Bundoo's target audience is expecting parents and parents. The site's beta version went live in summer 2013, followed by the full site roll-out in January 2014.

== History ==
Bundoo was created by Lewis Warshauer, MD, a retired radiologist. The company was headquartered in Boca Raton, Florida.

In 2015, Bundoo named Stephanie Winans CEO. Winans was previously COO and comes from a background in radio and media.

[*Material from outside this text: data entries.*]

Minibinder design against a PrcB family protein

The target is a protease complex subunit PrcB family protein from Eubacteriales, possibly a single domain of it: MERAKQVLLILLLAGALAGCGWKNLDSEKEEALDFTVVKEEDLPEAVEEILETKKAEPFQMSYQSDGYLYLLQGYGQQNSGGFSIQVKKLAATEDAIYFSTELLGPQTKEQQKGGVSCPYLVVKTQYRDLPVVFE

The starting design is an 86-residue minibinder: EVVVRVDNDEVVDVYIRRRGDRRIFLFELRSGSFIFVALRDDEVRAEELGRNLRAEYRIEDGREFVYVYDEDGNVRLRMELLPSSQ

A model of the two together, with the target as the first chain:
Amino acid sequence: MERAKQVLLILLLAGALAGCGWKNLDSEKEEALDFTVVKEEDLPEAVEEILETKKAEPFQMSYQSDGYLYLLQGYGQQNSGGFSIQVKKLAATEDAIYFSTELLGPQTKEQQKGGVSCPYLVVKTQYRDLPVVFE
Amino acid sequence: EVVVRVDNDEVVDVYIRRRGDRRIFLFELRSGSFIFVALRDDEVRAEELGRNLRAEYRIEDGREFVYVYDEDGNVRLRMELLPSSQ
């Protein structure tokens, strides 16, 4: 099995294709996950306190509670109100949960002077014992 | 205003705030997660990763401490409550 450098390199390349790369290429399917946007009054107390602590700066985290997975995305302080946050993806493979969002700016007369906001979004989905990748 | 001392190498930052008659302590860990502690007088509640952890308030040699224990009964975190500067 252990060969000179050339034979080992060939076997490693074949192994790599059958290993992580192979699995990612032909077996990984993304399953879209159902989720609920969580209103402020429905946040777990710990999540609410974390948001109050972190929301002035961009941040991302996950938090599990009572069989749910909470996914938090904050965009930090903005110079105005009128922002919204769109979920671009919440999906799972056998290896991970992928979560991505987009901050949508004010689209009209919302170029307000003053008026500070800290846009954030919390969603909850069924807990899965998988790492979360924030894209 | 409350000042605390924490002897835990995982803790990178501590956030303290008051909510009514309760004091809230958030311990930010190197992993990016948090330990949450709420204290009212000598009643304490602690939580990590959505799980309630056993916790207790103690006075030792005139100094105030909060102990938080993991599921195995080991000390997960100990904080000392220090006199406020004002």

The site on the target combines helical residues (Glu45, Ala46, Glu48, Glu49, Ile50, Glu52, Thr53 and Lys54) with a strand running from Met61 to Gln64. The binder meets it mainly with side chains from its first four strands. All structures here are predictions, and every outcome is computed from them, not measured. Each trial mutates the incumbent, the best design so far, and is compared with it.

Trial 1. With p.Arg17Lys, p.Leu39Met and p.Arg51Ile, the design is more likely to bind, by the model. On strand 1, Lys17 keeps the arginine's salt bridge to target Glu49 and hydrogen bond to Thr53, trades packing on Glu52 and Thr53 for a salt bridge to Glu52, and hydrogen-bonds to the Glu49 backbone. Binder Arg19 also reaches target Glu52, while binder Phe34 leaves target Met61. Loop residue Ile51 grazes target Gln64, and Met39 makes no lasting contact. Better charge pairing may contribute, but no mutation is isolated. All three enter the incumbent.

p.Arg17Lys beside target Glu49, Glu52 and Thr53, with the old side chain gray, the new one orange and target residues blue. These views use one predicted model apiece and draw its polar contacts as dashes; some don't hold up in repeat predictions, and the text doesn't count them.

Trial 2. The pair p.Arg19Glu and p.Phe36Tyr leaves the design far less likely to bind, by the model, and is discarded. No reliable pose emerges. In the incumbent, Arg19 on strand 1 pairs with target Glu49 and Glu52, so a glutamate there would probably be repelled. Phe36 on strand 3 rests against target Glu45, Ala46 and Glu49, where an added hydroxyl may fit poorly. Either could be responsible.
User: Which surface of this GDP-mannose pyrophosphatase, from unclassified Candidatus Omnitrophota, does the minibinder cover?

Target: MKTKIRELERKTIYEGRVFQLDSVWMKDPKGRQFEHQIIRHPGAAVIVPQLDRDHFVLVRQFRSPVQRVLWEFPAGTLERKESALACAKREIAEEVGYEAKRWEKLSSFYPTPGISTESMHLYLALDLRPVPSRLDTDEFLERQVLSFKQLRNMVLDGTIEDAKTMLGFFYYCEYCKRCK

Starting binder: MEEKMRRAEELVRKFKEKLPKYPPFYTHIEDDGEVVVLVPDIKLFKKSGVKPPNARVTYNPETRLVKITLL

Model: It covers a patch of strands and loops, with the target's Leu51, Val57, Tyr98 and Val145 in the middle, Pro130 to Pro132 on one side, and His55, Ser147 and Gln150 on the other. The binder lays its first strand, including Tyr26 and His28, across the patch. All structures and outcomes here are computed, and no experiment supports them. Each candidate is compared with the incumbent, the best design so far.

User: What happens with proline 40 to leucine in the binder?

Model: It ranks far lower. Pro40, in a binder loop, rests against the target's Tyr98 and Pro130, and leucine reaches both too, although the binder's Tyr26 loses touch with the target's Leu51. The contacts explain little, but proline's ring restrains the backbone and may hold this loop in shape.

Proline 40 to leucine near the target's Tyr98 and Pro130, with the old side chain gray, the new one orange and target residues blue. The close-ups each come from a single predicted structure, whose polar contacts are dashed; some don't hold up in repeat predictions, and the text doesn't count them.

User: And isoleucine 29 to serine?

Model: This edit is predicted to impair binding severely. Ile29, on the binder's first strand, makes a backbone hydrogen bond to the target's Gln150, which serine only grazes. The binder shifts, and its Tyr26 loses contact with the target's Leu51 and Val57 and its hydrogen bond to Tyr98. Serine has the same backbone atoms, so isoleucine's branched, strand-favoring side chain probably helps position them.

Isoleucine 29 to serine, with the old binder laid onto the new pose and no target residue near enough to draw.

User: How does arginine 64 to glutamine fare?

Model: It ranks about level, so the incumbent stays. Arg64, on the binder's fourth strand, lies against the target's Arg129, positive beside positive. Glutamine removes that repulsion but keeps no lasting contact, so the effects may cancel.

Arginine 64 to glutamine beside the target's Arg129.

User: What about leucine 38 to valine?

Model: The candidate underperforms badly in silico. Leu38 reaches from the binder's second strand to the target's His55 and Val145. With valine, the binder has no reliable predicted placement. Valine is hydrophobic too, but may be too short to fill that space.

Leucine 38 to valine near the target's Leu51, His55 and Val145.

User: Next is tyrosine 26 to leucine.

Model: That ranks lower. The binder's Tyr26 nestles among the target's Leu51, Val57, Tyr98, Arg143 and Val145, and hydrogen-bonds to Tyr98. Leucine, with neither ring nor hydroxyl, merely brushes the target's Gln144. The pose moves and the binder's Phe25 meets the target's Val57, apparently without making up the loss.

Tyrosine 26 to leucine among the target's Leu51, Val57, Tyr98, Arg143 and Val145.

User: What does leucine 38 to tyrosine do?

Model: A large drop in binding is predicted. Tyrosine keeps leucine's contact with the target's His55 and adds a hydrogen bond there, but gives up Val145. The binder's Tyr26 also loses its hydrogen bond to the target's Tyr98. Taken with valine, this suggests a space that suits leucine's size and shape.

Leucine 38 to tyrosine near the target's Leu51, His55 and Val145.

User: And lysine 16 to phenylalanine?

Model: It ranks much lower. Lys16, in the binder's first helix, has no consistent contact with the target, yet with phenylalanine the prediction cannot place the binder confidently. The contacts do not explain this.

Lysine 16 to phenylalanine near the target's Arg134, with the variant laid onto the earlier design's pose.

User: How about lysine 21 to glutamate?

In November 2016, Bundoo was acquired by The Wellness Network.

==Publications==
Bundoo publishes original articles, interviews, and videos on pregnancy and parenting issues. All the company's core content is reviewed or written by a doctor or qualified parenting professional. Bundoo also answers parenting and pregnancy questions directly through a Telehealth component.

== Awards and media ==
In 2015, Bundoo was named a honoree in the Webby Awards in the Parenting category. Bundoo was also named a Silver award winner in the 2014 W^{3} Awards for excellence in web design, sponsored by the Academy of Interactive and Visual Arts. Bundoo was featured in Marketing Sherpa for its successful use of third-party platforms to improve site metrics.

Articles featuring Bundoo experts or profiles of the site were published by the Huffington Post, Fox News, the New York Times, the South-Florida Sun Sentinel, Scholastic Parent & Child, and local television and radio stations in Canada and the United States.